*** Opening of Dataset entries ***
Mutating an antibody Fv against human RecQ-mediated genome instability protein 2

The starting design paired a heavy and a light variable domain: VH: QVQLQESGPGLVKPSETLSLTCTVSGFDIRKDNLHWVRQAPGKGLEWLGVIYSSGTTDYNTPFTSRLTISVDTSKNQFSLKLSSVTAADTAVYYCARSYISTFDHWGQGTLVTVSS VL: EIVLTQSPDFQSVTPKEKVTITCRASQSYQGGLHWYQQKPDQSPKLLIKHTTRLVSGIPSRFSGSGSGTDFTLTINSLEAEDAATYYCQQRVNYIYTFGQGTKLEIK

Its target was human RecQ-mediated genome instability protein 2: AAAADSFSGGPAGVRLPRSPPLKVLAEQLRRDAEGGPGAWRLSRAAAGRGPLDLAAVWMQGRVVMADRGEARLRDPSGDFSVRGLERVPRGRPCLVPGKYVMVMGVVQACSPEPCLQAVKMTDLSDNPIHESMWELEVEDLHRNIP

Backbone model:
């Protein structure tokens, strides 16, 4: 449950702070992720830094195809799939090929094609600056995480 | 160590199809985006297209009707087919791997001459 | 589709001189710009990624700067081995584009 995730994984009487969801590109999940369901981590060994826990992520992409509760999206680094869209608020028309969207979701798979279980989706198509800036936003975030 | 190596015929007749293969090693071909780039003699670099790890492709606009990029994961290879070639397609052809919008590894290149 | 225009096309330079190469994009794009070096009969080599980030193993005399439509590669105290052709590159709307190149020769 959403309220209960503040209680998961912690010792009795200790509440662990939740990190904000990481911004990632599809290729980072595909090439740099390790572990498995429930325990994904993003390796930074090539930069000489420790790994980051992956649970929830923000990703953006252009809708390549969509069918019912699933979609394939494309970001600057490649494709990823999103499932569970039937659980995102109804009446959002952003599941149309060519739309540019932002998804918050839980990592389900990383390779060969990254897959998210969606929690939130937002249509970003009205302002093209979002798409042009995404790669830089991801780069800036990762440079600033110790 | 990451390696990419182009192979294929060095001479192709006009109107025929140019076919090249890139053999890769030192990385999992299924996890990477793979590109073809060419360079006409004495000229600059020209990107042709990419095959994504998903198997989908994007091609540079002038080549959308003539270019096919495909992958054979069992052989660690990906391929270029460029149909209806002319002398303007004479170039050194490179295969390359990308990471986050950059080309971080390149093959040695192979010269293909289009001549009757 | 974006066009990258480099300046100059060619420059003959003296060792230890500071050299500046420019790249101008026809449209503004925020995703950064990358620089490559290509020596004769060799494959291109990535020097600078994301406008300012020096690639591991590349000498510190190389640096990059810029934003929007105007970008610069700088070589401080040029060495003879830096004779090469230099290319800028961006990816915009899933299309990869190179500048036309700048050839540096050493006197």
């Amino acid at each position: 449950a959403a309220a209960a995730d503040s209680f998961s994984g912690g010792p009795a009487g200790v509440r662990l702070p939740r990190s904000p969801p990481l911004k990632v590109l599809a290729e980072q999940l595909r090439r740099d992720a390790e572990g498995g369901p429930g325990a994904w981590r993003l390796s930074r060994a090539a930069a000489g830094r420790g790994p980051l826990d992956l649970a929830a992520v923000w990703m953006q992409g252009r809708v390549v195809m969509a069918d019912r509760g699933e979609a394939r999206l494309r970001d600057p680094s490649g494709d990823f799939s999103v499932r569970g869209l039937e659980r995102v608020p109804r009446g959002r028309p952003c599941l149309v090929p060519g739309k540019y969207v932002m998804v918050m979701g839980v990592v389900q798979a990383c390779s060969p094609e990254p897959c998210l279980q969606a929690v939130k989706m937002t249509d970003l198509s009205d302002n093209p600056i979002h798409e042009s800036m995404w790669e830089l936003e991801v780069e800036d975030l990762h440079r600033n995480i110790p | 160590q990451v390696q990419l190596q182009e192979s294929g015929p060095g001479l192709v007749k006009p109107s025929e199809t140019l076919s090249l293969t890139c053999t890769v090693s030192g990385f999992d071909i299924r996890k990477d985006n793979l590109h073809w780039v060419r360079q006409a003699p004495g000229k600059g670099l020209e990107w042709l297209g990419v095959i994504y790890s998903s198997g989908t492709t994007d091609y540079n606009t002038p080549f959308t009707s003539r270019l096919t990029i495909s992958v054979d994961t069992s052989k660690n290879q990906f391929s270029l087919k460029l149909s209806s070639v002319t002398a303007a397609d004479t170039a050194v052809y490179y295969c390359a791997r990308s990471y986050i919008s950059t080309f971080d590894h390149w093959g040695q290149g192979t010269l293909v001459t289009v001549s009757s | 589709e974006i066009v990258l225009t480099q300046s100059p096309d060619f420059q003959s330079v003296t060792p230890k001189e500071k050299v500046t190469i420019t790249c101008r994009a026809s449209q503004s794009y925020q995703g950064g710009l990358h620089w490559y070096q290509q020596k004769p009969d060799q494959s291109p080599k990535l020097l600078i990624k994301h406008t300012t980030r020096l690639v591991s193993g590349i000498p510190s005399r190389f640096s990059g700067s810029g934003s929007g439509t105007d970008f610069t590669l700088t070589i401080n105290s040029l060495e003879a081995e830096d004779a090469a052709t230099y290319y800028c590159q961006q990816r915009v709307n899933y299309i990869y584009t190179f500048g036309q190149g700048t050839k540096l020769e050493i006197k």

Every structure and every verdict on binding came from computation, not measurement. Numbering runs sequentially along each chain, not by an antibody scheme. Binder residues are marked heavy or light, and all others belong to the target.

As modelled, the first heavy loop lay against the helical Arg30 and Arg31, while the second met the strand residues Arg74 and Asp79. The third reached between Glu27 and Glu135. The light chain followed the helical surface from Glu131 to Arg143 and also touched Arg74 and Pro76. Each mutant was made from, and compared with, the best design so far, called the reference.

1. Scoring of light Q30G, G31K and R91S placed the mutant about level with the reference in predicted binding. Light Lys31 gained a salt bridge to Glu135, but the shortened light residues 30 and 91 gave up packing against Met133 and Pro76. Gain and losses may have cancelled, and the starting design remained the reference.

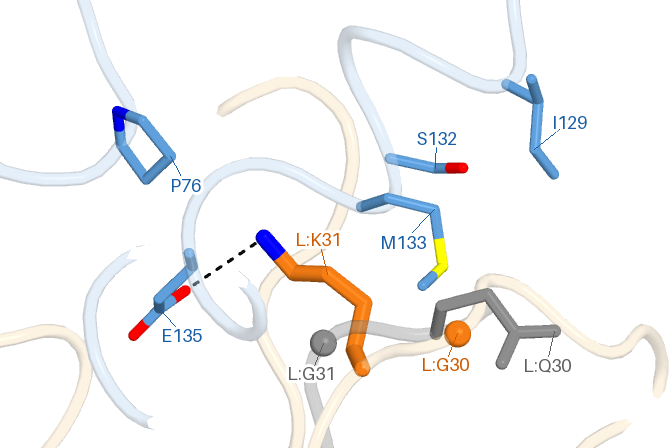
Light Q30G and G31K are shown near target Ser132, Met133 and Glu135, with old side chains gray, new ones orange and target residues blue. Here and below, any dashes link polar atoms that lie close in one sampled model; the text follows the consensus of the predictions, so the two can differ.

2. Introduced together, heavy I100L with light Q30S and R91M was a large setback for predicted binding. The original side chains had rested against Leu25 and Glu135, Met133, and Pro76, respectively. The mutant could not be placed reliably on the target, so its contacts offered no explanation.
*** Close of Dataset entries ***
» Exercise goal
Give the listing again exactly, minus its images.

» Solution
Mutating an antibody Fv against human RecQ-mediated genome instability protein 2

The starting design paired a heavy and a light variable domain: VH: QVQLQESGPGLVKPSETLSLTCTVSGFDIRKDNLHWVRQAPGKGLEWLGVIYSSGTTDYNTPFTSRLTISVDTSKNQFSLKLSSVTAADTAVYYCARSYISTFDHWGQGTLVTVSS VL: EIVLTQSPDFQSVTPKEKVTITCRASQSYQGGLHWYQQKPDQSPKLLIKHTTRLVSGIPSRFSGSGSGTDFTLTINSLEAEDAATYYCQQRVNYIYTFGQGTKLEIK

Its target was human RecQ-mediated genome instability protein 2: AAAADSFSGGPAGVRLPRSPPLKVLAEQLRRDAEGGPGAWRLSRAAAGRGPLDLAAVWMQGRVVMADRGEARLRDPSGDFSVRGLERVPRGRPCLVPGKYVMVMGVVQACSPEPCLQAVKMTDLSDNPIHESMWELEVEDLHRNIP

Backbone model:
């Protein structure tokens, strides 16, 4: 449950702070992720830094195809799939090929094609600056995480 | 160590199809985006297209009707087919791997001459 | 589709001189710009990624700067081995584009 995730994984009487969801590109999940369901981590060994826990992520992409509760999206680094869209608020028309969207979701798979279980989706198509800036936003975030 | 190596015929007749293969090693071909780039003699670099790890492709606009990029994961290879070639397609052809919008590894290149 | 225009096309330079190469994009794009070096009969080599980030193993005399439509590669105290052709590159709307190149020769 959403309220209960503040209680998961912690010792009795200790509440662990939740990190904000990481911004990632599809290729980072595909090439740099390790572990498995429930325990994904993003390796930074090539930069000489420790790994980051992956649970929830923000990703953006252009809708390549969509069918019912699933979609394939494309970001600057490649494709990823999103499932569970039937659980995102109804009446959002952003599941149309060519739309540019932002998804918050839980990592389900990383390779060969990254897959998210969606929690939130937002249509970003009205302002093209979002798409042009995404790669830089991801780069800036990762440079600033110790 | 990451390696990419182009192979294929060095001479192709006009109107025929140019076919090249890139053999890769030192990385999992299924996890990477793979590109073809060419360079006409004495000229600059020209990107042709990419095959994504998903198997989908994007091609540079002038080549959308003539270019096919495909992958054979069992052989660690990906391929270029460029149909209806002319002398303007004479170039050194490179295969390359990308990471986050950059080309971080390149093959040695192979010269293909289009001549009757 | 974006066009990258480099300046100059060619420059003959003296060792230890500071050299500046420019790249101008026809449209503004925020995703950064990358620089490559290509020596004769060799494959291109990535020097600078994301406008300012020096690639591991590349000498510190190389640096990059810029934003929007105007970008610069700088070589401080040029060495003879830096004779090469230099290319800028961006990816915009899933299309990869190179500048036309700048050839540096050493006197």
């Amino acid at each position: 449950a959403a309220a209960a995730d503040s209680f998961s994984g912690g010792p009795a009487g200790v509440r662990l702070p939740r990190s904000p969801p990481l911004k990632v590109l599809a290729e980072q999940l595909r090439r740099d992720a390790e572990g498995g369901p429930g325990a994904w981590r993003l390796s930074r060994a090539a930069a000489g830094r420790g790994p980051l826990d992956l649970a929830a992520v923000w990703m953006q992409g252009r809708v390549v195809m969509a069918d019912r509760g699933e979609a394939r999206l494309r970001d600057p680094s490649g494709d990823f799939s999103v499932r569970g869209l039937e659980r995102v608020p109804r009446g959002r028309p952003c599941l149309v090929p060519g739309k540019y969207v932002m998804v918050m979701g839980v990592v389900q798979a990383c390779s060969p094609e990254p897959c998210l279980q969606a929690v939130k989706m937002t249509d970003l198509s009205d302002n093209p600056i979002h798409e042009s800036m995404w790669e830089l936003e991801v780069e800036d975030l990762h440079r600033n995480i110790p | 160590q990451v390696q990419l190596q182009e192979s294929g015929p060095g001479l192709v007749k006009p109107s025929e199809t140019l076919s090249l293969t890139c053999t890769v090693s030192g990385f999992d071909i299924r996890k990477d985006n793979l590109h073809w780039v060419r360079q006409a003699p004495g000229k600059g670099l020209e990107w042709l297209g990419v095959i994504y790890s998903s198997g989908t492709t994007d091609y540079n606009t002038p080549f959308t009707s003539r270019l096919t990029i495909s992958v054979d994961t069992s052989k660690n290879q990906f391929s270029l087919k460029l149909s209806s070639v002319t002398a303007a397609d004479t170039a050194v052809y490179y295969c390359a791997r990308s990471y986050i919008s950059t080309f971080d590894h390149w093959g040695q290149g192979t010269l293909v001459t289009v001549s009757s | 589709e974006i066009v990258l225009t480099q300046s100059p096309d060619f420059q003959s330079v003296t060792p230890k001189e500071k050299v500046t190469i420019t790249c101008r994009a026809s449209q503004s794009y925020q995703g950064g710009l990358h620089w490559y070096q290509q020596k004769p009969d060799q494959s291109p080599k990535l020097l600078i990624k994301h406008t300012t980030r020096l690639v591991s193993g590349i000498p510190s005399r190389f640096s990059g700067s810029g934003s929007g439509t105007d970008f610069t590669l700088t070589i401080n105290s040029l060495e003879a081995e830096d004779a090469a052709t230099y290319y800028c590159q961006q990816r915009v709307n899933y299309i990869y584009t190179f500048g036309q190149g700048t050839k540096l020769e050493i006197k």

Every structure and every verdict on binding came from computation, not measurement. Numbering runs sequentially along each chain, not by an antibody scheme. Binder residues are marked heavy or light, and all others belong to the target.

As modelled, the first heavy loop lay against the helical Arg30 and Arg31, while the second met the strand residues Arg74 and Asp79. The third reached between Glu27 and Glu135. The light chain followed the helical surface from Glu131 to Arg143 and also touched Arg74 and Pro76. Each mutant was made from, and compared with, the best design so far, called the reference.

1. Scoring of light Q30G, G31K and R91S placed the mutant about level with the reference in predicted binding. Light Lys31 gained a salt bridge to Glu135, but the shortened light residues 30 and 91 gave up packing against Met133 and Pro76. Gain and losses may have cancelled, and the starting design remained the reference.

Light Q30G and G31K are shown near target Ser132, Met133 and Glu135, with old side chains gray, new ones orange and target residues blue. Here and below, any dashes link polar atoms that lie close in one sampled model; the text follows the consensus of the predictions, so the two can differ.

2. Introduced together, heavy I100L with light Q30S and R91M was a large setback for predicted binding. The original side chains had rested against Leu25 and Glu135, Met133, and Pro76, respectively. The mutant could not be placed reliably on the target, so its contacts offered no explanation.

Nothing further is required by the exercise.